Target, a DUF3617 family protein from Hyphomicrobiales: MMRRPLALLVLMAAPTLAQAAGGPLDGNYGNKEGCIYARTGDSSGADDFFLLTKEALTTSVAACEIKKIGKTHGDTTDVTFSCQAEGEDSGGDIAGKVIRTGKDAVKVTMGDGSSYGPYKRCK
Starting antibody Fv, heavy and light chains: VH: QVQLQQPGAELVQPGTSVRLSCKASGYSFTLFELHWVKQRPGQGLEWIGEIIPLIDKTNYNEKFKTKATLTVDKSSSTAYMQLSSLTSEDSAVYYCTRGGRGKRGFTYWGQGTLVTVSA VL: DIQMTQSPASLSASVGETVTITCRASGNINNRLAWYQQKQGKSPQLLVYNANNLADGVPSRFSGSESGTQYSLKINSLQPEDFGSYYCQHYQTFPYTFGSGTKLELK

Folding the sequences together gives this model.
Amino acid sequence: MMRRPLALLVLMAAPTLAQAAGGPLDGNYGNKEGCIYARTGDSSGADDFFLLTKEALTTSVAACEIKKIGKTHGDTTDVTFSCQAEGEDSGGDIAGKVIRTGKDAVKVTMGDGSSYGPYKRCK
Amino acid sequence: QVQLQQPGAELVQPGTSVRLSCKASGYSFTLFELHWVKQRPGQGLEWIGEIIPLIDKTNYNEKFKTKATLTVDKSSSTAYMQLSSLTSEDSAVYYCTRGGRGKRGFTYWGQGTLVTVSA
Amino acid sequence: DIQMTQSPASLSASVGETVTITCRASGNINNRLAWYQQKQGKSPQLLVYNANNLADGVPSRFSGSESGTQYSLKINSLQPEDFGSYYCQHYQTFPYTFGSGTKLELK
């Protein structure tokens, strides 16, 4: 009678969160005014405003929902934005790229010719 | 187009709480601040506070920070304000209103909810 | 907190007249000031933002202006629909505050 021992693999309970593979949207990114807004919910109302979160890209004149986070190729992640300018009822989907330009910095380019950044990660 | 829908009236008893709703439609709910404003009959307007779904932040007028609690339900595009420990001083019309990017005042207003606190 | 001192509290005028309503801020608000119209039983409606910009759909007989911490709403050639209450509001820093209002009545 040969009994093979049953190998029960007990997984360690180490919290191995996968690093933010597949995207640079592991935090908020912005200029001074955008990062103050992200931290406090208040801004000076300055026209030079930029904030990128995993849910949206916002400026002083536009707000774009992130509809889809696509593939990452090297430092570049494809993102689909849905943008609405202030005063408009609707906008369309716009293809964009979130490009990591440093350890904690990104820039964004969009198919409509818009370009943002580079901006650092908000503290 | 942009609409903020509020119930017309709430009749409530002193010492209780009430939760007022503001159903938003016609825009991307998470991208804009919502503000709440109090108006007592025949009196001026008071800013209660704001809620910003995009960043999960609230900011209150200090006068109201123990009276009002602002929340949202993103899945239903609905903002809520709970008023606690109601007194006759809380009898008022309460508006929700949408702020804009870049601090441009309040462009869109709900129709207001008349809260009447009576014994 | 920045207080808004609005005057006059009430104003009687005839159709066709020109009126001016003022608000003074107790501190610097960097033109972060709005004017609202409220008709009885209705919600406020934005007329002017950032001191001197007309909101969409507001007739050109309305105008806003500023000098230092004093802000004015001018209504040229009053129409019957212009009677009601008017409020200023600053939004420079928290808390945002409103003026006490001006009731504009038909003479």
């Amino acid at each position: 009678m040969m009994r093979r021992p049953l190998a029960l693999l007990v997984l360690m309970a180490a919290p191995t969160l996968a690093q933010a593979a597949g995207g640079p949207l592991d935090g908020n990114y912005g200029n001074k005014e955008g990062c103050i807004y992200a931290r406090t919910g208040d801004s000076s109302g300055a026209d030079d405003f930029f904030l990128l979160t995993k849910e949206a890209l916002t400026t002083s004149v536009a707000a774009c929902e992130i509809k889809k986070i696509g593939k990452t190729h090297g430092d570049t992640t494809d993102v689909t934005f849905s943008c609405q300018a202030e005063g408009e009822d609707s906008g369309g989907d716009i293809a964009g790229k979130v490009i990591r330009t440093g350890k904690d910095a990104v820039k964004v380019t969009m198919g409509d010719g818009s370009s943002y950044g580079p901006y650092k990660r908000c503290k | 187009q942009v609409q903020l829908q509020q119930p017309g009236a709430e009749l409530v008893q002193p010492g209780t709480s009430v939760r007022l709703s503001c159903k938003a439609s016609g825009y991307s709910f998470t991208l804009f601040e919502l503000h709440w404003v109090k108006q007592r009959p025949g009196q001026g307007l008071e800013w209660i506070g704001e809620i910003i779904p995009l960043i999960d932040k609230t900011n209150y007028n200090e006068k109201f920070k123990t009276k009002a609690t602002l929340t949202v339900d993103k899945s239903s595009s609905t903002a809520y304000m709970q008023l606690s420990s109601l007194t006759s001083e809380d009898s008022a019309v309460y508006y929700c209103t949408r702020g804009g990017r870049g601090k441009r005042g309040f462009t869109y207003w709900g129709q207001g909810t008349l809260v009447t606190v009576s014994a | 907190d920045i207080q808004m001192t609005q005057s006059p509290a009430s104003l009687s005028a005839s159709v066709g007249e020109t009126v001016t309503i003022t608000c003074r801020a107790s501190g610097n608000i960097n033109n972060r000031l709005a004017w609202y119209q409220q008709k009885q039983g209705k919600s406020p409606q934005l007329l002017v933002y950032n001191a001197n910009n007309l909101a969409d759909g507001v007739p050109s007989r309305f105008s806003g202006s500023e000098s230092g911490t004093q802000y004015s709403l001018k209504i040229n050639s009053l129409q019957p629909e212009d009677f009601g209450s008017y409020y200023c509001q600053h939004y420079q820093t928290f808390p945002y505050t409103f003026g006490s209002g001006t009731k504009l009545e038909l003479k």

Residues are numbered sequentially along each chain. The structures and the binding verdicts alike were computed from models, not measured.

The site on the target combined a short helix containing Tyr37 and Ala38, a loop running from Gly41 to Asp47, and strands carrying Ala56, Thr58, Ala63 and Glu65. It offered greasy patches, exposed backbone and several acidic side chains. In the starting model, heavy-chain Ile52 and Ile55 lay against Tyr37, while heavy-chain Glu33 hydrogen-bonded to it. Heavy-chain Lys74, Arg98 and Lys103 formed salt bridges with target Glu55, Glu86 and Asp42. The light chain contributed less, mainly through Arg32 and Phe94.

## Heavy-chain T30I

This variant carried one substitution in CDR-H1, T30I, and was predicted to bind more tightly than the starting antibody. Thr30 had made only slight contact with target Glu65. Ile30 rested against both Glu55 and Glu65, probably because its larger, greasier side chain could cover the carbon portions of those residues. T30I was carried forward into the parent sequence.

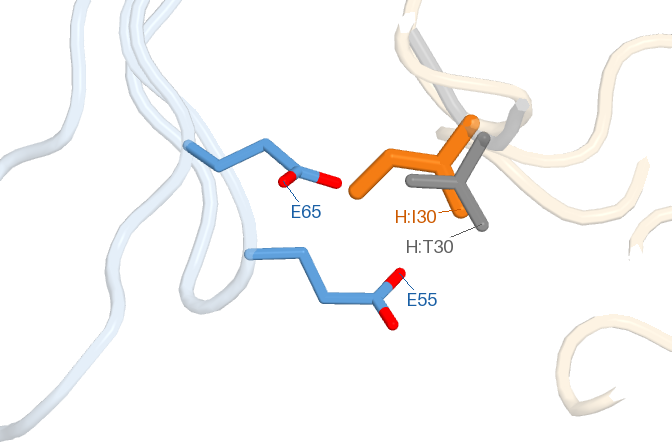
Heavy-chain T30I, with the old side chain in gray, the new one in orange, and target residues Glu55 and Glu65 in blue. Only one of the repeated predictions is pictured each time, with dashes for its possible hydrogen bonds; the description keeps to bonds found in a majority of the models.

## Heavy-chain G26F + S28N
---
Instructions to follow:
Restate the material above word for word, dropping the pictures.

Answer section:
Target, a DUF3617 family protein from Hyphomicrobiales: MMRRPLALLVLMAAPTLAQAAGGPLDGNYGNKEGCIYARTGDSSGADDFFLLTKEALTTSVAACEIKKIGKTHGDTTDVTFSCQAEGEDSGGDIAGKVIRTGKDAVKVTMGDGSSYGPYKRCK
Starting antibody Fv, heavy and light chains: VH: QVQLQQPGAELVQPGTSVRLSCKASGYSFTLFELHWVKQRPGQGLEWIGEIIPLIDKTNYNEKFKTKATLTVDKSSSTAYMQLSSLTSEDSAVYYCTRGGRGKRGFTYWGQGTLVTVSA VL: DIQMTQSPASLSASVGETVTITCRASGNINNRLAWYQQKQGKSPQLLVYNANNLADGVPSRFSGSESGTQYSLKINSLQPEDFGSYYCQHYQTFPYTFGSGTKLELK

Folding the sequences together gives this model.
Amino acid sequence: MMRRPLALLVLMAAPTLAQAAGGPLDGNYGNKEGCIYARTGDSSGADDFFLLTKEALTTSVAACEIKKIGKTHGDTTDVTFSCQAEGEDSGGDIAGKVIRTGKDAVKVTMGDGSSYGPYKRCK
Amino acid sequence: QVQLQQPGAELVQPGTSVRLSCKASGYSFTLFELHWVKQRPGQGLEWIGEIIPLIDKTNYNEKFKTKATLTVDKSSSTAYMQLSSLTSEDSAVYYCTRGGRGKRGFTYWGQGTLVTVSA
Amino acid sequence: DIQMTQSPASLSASVGETVTITCRASGNINNRLAWYQQKQGKSPQLLVYNANNLADGVPSRFSGSESGTQYSLKINSLQPEDFGSYYCQHYQTFPYTFGSGTKLELK
């Protein structure tokens, strides 16, 4: 009678969160005014405003929902934005790229010719 | 187009709480601040506070920070304000209103909810 | 907190007249000031933002202006629909505050 021992693999309970593979949207990114807004919910109302979160890209004149986070190729992640300018009822989907330009910095380019950044990660 | 829908009236008893709703439609709910404003009959307007779904932040007028609690339900595009420990001083019309990017005042207003606190 | 001192509290005028309503801020608000119209039983409606910009759909007989911490709403050639209450509001820093209002009545 040969009994093979049953190998029960007990997984360690180490919290191995996968690093933010597949995207640079592991935090908020912005200029001074955008990062103050992200931290406090208040801004000076300055026209030079930029904030990128995993849910949206916002400026002083536009707000774009992130509809889809696509593939990452090297430092570049494809993102689909849905943008609405202030005063408009609707906008369309716009293809964009979130490009990591440093350890904690990104820039964004969009198919409509818009370009943002580079901006650092908000503290 | 942009609409903020509020119930017309709430009749409530002193010492209780009430939760007022503001159903938003016609825009991307998470991208804009919502503000709440109090108006007592025949009196001026008071800013209660704001809620910003995009960043999960609230900011209150200090006068109201123990009276009002602002929340949202993103899945239903609905903002809520709970008023606690109601007194006759809380009898008022309460508006929700949408702020804009870049601090441009309040462009869109709900129709207001008349809260009447009576014994 | 920045207080808004609005005057006059009430104003009687005839159709066709020109009126001016003022608000003074107790501190610097960097033109972060709005004017609202409220008709009885209705919600406020934005007329002017950032001191001197007309909101969409507001007739050109309305105008806003500023000098230092004093802000004015001018209504040229009053129409019957212009009677009601008017409020200023600053939004420079928290808390945002409103003026006490001006009731504009038909003479």
């Amino acid at each position: 009678m040969m009994r093979r021992p049953l190998a029960l693999l007990v997984l360690m309970a180490a919290p191995t969160l996968a690093q933010a593979a597949g995207g640079p949207l592991d935090g908020n990114y912005g200029n001074k005014e955008g990062c103050i807004y992200a931290r406090t919910g208040d801004s000076s109302g300055a026209d030079d405003f930029f904030l990128l979160t995993k849910e949206a890209l916002t400026t002083s004149v536009a707000a774009c929902e992130i509809k889809k986070i696509g593939k990452t190729h090297g430092d570049t992640t494809d993102v689909t934005f849905s943008c609405q300018a202030e005063g408009e009822d609707s906008g369309g989907d716009i293809a964009g790229k979130v490009i990591r330009t440093g350890k904690d910095a990104v820039k964004v380019t969009m198919g409509d010719g818009s370009s943002y950044g580079p901006y650092k990660r908000c503290k | 187009q942009v609409q903020l829908q509020q119930p017309g009236a709430e009749l409530v008893q002193p010492g209780t709480s009430v939760r007022l709703s503001c159903k938003a439609s016609g825009y991307s709910f998470t991208l804009f601040e919502l503000h709440w404003v109090k108006q007592r009959p025949g009196q001026g307007l008071e800013w209660i506070g704001e809620i910003i779904p995009l960043i999960d932040k609230t900011n209150y007028n200090e006068k109201f920070k123990t009276k009002a609690t602002l929340t949202v339900d993103k899945s239903s595009s609905t903002a809520y304000m709970q008023l606690s420990s109601l007194t006759s001083e809380d009898s008022a019309v309460y508006y929700c209103t949408r702020g804009g990017r870049g601090k441009r005042g309040f462009t869109y207003w709900g129709q207001g909810t008349l809260v009447t606190v009576s014994a | 907190d920045i207080q808004m001192t609005q005057s006059p509290a009430s104003l009687s005028a005839s159709v066709g007249e020109t009126v001016t309503i003022t608000c003074r801020a107790s501190g610097n608000i960097n033109n972060r000031l709005a004017w609202y119209q409220q008709k009885q039983g209705k919600s406020p409606q934005l007329l002017v933002y950032n001191a001197n910009n007309l909101a969409d759909g507001v007739p050109s007989r309305f105008s806003g202006s500023e000098s230092g911490t004093q802000y004015s709403l001018k209504i040229n050639s009053l129409q019957p629909e212009d009677f009601g209450s008017y409020y200023c509001q600053h939004y420079q820093t928290f808390p945002y505050t409103f003026g006490s209002g001006t009731k504009l009545e038909l003479k």

Residues are numbered sequentially along each chain. The structures and the binding verdicts alike were computed from models, not measured.

The site on the target combined a short helix containing Tyr37 and Ala38, a loop running from Gly41 to Asp47, and strands carrying Ala56, Thr58, Ala63 and Glu65. It offered greasy patches, exposed backbone and several acidic side chains. In the starting model, heavy-chain Ile52 and Ile55 lay against Tyr37, while heavy-chain Glu33 hydrogen-bonded to it. Heavy-chain Lys74, Arg98 and Lys103 formed salt bridges with target Glu55, Glu86 and Asp42. The light chain contributed less, mainly through Arg32 and Phe94.

## Heavy-chain T30I

This variant carried one substitution in CDR-H1, T30I, and was predicted to bind more tightly than the starting antibody. Thr30 had made only slight contact with target Glu65. Ile30 rested against both Glu55 and Glu65, probably because its larger, greasier side chain could cover the carbon portions of those residues. T30I was carried forward into the parent sequence.

Heavy-chain T30I, with the old side chain in gray, the new one in orange, and target residues Glu55 and Glu65 in blue. Only one of the repeated predictions is pictured each time, with dashes for its possible hydrogen bonds; the description keeps to bonds found in a majority of the models.

## Heavy-chain G26F + S28N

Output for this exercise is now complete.